__WHAT IS NEEDED__
Provide the number of lines below containing the word "each", without any other words.

__TASK MATERIAL__
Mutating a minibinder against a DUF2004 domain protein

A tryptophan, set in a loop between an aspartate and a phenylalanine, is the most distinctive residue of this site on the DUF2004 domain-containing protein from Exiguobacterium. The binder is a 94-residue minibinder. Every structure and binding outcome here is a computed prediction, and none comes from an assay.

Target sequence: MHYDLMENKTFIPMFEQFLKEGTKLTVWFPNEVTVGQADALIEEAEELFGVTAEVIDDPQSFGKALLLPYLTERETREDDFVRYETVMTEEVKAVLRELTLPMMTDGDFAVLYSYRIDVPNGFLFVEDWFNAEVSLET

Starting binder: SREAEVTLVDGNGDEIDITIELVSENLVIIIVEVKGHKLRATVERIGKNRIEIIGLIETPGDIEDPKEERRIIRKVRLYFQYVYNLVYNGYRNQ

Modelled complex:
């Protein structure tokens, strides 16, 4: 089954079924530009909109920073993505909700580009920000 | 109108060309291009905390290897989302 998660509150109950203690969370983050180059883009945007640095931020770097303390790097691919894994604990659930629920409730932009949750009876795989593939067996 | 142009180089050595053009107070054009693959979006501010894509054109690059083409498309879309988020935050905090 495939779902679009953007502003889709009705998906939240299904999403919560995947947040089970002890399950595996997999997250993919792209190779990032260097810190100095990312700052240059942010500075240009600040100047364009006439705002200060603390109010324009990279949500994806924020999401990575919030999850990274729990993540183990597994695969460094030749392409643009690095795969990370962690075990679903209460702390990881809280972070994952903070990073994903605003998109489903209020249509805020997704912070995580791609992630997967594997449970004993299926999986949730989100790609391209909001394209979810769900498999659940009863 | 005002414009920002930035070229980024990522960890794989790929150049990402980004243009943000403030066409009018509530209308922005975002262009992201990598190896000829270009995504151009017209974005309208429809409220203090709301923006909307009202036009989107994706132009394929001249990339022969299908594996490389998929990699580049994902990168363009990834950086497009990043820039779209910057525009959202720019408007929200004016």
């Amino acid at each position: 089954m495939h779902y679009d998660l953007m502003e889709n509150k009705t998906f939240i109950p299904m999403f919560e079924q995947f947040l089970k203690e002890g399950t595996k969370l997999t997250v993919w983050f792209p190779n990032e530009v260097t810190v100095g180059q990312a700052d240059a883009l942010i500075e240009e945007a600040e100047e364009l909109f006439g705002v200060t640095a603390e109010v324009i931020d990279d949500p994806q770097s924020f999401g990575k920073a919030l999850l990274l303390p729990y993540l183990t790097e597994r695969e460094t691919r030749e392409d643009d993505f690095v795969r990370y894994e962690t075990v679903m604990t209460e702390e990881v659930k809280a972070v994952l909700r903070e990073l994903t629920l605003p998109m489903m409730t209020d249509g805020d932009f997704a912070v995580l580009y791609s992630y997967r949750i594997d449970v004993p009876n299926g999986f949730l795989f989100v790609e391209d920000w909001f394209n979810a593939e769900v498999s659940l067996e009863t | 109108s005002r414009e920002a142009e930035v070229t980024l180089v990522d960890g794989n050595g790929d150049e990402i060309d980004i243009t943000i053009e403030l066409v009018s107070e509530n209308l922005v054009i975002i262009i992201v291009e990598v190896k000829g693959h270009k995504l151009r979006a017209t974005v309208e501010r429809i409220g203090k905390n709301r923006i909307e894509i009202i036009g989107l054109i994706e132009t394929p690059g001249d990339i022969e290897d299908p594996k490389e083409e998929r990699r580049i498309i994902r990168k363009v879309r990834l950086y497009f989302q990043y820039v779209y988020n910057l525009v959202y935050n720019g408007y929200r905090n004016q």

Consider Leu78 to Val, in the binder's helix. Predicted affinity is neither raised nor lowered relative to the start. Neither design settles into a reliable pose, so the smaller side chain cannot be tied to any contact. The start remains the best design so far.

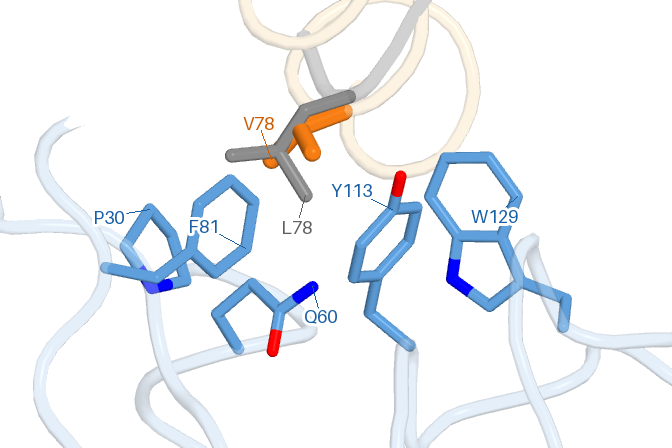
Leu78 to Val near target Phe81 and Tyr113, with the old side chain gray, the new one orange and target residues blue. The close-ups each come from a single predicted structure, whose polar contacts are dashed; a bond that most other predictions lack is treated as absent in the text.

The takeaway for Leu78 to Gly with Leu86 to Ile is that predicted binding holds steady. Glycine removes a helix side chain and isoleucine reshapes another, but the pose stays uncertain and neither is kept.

__RESULT BELOW__
2